Throughout his career, Lemmon often appeared in films alongside actor Walter Matthau. They would go on to be one of the most beloved duos in cinema history. Among their pairings was as Felix Unger (Lemmon) and Oscar Madison (Matthau) in the 1968 film, The Odd Couple. They also starred together in The Fortune Cookie (for which Matthau won an Oscar for Best Supporting Actor), The Front Page, and Buddy Buddy. In 1971, Lemmon directed Matthau in the comedy Kotch. It was the only movie that Lemmon ever directed, and Matthau was nominated for the Best Actor Oscar for his performance. Additionally, Lemmon and Matthau had small parts in Oliver Stone's 1991 film, JFK (the only film in which they both appear, but share no screentime). In 1993, the duo teamed up again to star in Grumpy Old Men. The film was a surprise hit, earning the two actors a new generation of young fans. During the rest of the decade, they would go on to star together in Out to Sea, Grumpier Old Men and the widely-panned The Odd Couple II. The only death scene that Lemmon performed was in The China Syndrome in 1979. For this part, he was awarded Best Actor at the Cannes Film Festival. In 1982, he won another Cannes award for his performance in Missing (which also received the Palme d'Or). He is currently the only actor other than Marcello Mastroianni to have won it twice.

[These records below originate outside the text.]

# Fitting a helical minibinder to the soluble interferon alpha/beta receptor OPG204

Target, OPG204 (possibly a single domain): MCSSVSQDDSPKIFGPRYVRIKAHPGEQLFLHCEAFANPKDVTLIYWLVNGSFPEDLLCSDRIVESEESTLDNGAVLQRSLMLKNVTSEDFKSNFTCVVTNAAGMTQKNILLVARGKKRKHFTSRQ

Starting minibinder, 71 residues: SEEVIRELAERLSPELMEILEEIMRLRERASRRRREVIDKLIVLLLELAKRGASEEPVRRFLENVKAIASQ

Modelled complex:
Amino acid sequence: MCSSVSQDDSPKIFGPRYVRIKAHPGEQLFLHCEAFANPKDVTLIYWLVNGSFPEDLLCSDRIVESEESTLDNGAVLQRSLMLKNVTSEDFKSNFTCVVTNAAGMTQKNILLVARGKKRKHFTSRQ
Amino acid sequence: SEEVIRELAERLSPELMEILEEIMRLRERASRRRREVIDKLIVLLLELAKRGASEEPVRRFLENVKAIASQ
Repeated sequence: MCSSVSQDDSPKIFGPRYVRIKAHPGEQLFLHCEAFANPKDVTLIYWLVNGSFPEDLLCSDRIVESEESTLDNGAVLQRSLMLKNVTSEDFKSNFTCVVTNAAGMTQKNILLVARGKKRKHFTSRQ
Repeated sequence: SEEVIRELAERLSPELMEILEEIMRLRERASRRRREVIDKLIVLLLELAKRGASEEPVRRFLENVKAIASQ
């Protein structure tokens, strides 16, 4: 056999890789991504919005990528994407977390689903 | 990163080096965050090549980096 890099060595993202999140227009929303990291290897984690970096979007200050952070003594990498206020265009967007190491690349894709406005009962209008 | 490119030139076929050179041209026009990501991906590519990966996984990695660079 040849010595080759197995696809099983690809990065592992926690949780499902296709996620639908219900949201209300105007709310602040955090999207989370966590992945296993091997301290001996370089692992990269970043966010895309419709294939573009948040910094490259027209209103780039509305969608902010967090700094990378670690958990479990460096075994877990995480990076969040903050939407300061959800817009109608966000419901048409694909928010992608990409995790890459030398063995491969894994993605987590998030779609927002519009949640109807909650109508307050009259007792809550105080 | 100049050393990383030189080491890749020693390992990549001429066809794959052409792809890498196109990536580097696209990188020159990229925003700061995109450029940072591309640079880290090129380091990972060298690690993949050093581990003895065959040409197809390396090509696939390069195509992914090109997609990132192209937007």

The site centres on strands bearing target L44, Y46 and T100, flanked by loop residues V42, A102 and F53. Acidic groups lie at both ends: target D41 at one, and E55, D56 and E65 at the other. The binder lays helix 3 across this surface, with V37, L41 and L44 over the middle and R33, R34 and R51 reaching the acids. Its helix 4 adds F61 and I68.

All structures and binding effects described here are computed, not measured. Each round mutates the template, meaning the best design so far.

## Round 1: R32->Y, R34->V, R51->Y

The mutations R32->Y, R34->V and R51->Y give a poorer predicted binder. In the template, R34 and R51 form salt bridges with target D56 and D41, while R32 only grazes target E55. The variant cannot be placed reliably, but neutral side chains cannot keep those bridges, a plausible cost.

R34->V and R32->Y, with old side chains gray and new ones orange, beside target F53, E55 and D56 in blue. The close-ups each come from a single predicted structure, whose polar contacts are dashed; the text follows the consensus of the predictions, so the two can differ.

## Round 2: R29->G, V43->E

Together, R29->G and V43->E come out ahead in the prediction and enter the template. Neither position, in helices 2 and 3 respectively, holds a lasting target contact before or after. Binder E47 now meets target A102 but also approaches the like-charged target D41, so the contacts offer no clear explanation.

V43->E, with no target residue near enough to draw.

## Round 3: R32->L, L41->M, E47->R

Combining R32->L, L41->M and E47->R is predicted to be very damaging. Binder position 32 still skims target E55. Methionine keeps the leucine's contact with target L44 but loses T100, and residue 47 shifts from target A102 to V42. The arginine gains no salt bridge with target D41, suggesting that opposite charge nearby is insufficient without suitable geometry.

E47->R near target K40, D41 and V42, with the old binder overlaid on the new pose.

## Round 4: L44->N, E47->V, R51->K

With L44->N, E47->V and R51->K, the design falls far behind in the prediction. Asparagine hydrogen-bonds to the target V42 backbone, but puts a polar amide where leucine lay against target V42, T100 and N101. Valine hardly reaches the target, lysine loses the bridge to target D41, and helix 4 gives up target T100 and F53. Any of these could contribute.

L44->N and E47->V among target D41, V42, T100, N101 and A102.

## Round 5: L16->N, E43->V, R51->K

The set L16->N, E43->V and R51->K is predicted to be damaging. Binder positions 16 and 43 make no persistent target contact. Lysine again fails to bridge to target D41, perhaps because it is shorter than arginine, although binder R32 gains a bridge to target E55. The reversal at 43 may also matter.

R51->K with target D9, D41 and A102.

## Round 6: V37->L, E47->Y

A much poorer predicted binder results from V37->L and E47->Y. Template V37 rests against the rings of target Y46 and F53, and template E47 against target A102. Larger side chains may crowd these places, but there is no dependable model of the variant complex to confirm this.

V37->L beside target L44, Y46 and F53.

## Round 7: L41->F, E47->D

At the 1998 Golden Globe Awards, he was nominated for "Best Actor in a Made for TV Movie" for his role in Twelve Angry Men. He lost the award to Ving Rhames. After accepting the award, Rhames asked Lemmon to come onstage and in a move that stunned the audience, gave his award to him.

Lemmon was one of the best-liked actors in Hollywood. He is remembered as making time for people, as the actor Kevin Spacey recalled in a tribute. When already regarded as a legend, he met the teenage Spacey backstage after a theater performance and spoke to him about pursuing an acting career. Spacey would later work with Lemmon in the critically acclaimed film Glengarry Glen Ross (1992), and on stage in a revival of Long Day's Journey Into Night. Lemmon's performance even inspired Gil Gunderson, a character on The Simpsons that is modeled on Lemmon's character in the film.

When Lemmon won Best Actor for Save the Tiger, many people had expected Al Pacino to win for his performance in Serpico. Many years later, however, Pacino said that he was glad that Lemmon had won, because he (Pacino) was strung out on drugs that night and wouldn't have been able to have accepted the award. Lemmon and Pacino co-starred in Glengarry Glen Ross.

Jack Lemmon died of colon cancer and metastatic cancer of the bladder[4] on June 27, 2001. He had been fighting the disease, very privately, for two years before his death.

He is interred at the Westwood Village Memorial Park Cemetery, Westwood, Los Angeles, California, where he is buried next to Walter Matthau. In typical Jack Lemmon wit, his gravestone simply reads 'Jack Lemmon — in'.